++++ PROVIDED RECORDS ++++

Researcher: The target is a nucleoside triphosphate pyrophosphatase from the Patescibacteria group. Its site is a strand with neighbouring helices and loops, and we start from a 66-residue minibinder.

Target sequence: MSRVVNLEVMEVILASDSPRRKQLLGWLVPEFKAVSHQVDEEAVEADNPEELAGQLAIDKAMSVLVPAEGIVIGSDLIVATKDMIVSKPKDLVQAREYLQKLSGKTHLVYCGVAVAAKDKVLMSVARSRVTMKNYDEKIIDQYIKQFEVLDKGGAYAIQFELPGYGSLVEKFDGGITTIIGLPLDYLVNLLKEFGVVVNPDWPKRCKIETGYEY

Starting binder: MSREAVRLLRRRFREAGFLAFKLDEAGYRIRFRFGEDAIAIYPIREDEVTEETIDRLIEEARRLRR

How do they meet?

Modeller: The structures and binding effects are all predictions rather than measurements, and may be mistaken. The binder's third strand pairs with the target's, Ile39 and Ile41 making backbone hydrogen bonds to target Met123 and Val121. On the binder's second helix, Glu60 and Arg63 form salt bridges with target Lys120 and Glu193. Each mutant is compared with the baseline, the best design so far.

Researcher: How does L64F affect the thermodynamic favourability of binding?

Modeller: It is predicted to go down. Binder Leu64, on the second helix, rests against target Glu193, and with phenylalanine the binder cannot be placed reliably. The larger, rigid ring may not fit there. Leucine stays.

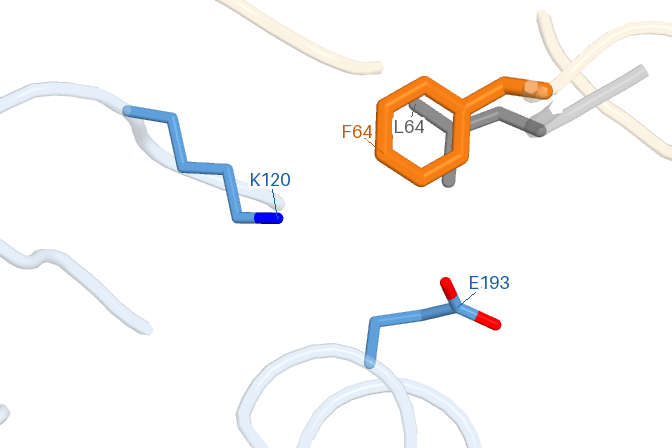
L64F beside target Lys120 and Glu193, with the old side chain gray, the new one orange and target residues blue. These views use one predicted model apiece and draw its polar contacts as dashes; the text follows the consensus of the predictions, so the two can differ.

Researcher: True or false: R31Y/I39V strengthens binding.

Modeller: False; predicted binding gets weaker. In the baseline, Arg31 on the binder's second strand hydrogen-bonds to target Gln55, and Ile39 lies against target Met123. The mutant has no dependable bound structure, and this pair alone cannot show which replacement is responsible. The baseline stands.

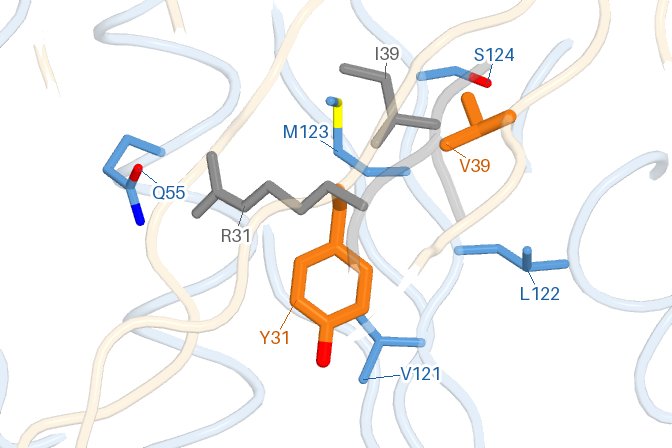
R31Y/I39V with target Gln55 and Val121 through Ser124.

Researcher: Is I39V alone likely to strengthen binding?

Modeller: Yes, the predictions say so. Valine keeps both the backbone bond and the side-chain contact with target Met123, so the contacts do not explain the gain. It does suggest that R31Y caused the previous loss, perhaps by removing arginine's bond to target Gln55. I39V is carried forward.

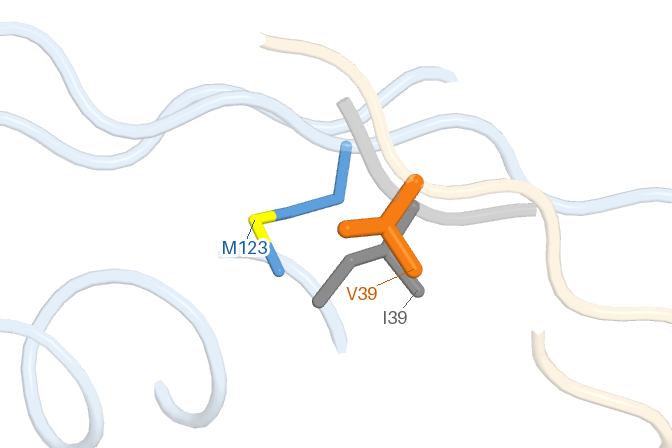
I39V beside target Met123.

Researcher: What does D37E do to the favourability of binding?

++++

§ **ASSIGNMENT**: Exactly as given, transcribe every line of the data, but not its images.

§ **REPLY**:
Researcher: The target is a nucleoside triphosphate pyrophosphatase from the Patescibacteria group. Its site is a strand with neighbouring helices and loops, and we start from a 66-residue minibinder.

Target sequence: MSRVVNLEVMEVILASDSPRRKQLLGWLVPEFKAVSHQVDEEAVEADNPEELAGQLAIDKAMSVLVPAEGIVIGSDLIVATKDMIVSKPKDLVQAREYLQKLSGKTHLVYCGVAVAAKDKVLMSVARSRVTMKNYDEKIIDQYIKQFEVLDKGGAYAIQFELPGYGSLVEKFDGGITTIIGLPLDYLVNLLKEFGVVVNPDWPKRCKIETGYEY

Starting binder: MSREAVRLLRRRFREAGFLAFKLDEAGYRIRFRFGEDAIAIYPIREDEVTEETIDRLIEEARRLRR

How do they meet?

Modeller: The structures and binding effects are all predictions rather than measurements, and may be mistaken. The binder's third strand pairs with the target's, Ile39 and Ile41 making backbone hydrogen bonds to target Met123 and Val121. On the binder's second helix, Glu60 and Arg63 form salt bridges with target Lys120 and Glu193. Each mutant is compared with the baseline, the best design so far.

Researcher: How does L64F affect the thermodynamic favourability of binding?

Modeller: It is predicted to go down. Binder Leu64, on the second helix, rests against target Glu193, and with phenylalanine the binder cannot be placed reliably. The larger, rigid ring may not fit there. Leucine stays.

L64F beside target Lys120 and Glu193, with the old side chain gray, the new one orange and target residues blue. These views use one predicted model apiece and draw its polar contacts as dashes; the text follows the consensus of the predictions, so the two can differ.

Researcher: True or false: R31Y/I39V strengthens binding.

Modeller: False; predicted binding gets weaker. In the baseline, Arg31 on the binder's second strand hydrogen-bonds to target Gln55, and Ile39 lies against target Met123. The mutant has no dependable bound structure, and this pair alone cannot show which replacement is responsible. The baseline stands.

R31Y/I39V with target Gln55 and Val121 through Ser124.

Researcher: Is I39V alone likely to strengthen binding?

Modeller: Yes, the predictions say so. Valine keeps both the backbone bond and the side-chain contact with target Met123, so the contacts do not explain the gain. It does suggest that R31Y caused the previous loss, perhaps by removing arginine's bond to target Gln55. I39V is carried forward.

I39V beside target Met123.

Researcher: What does D37E do to the favourability of binding?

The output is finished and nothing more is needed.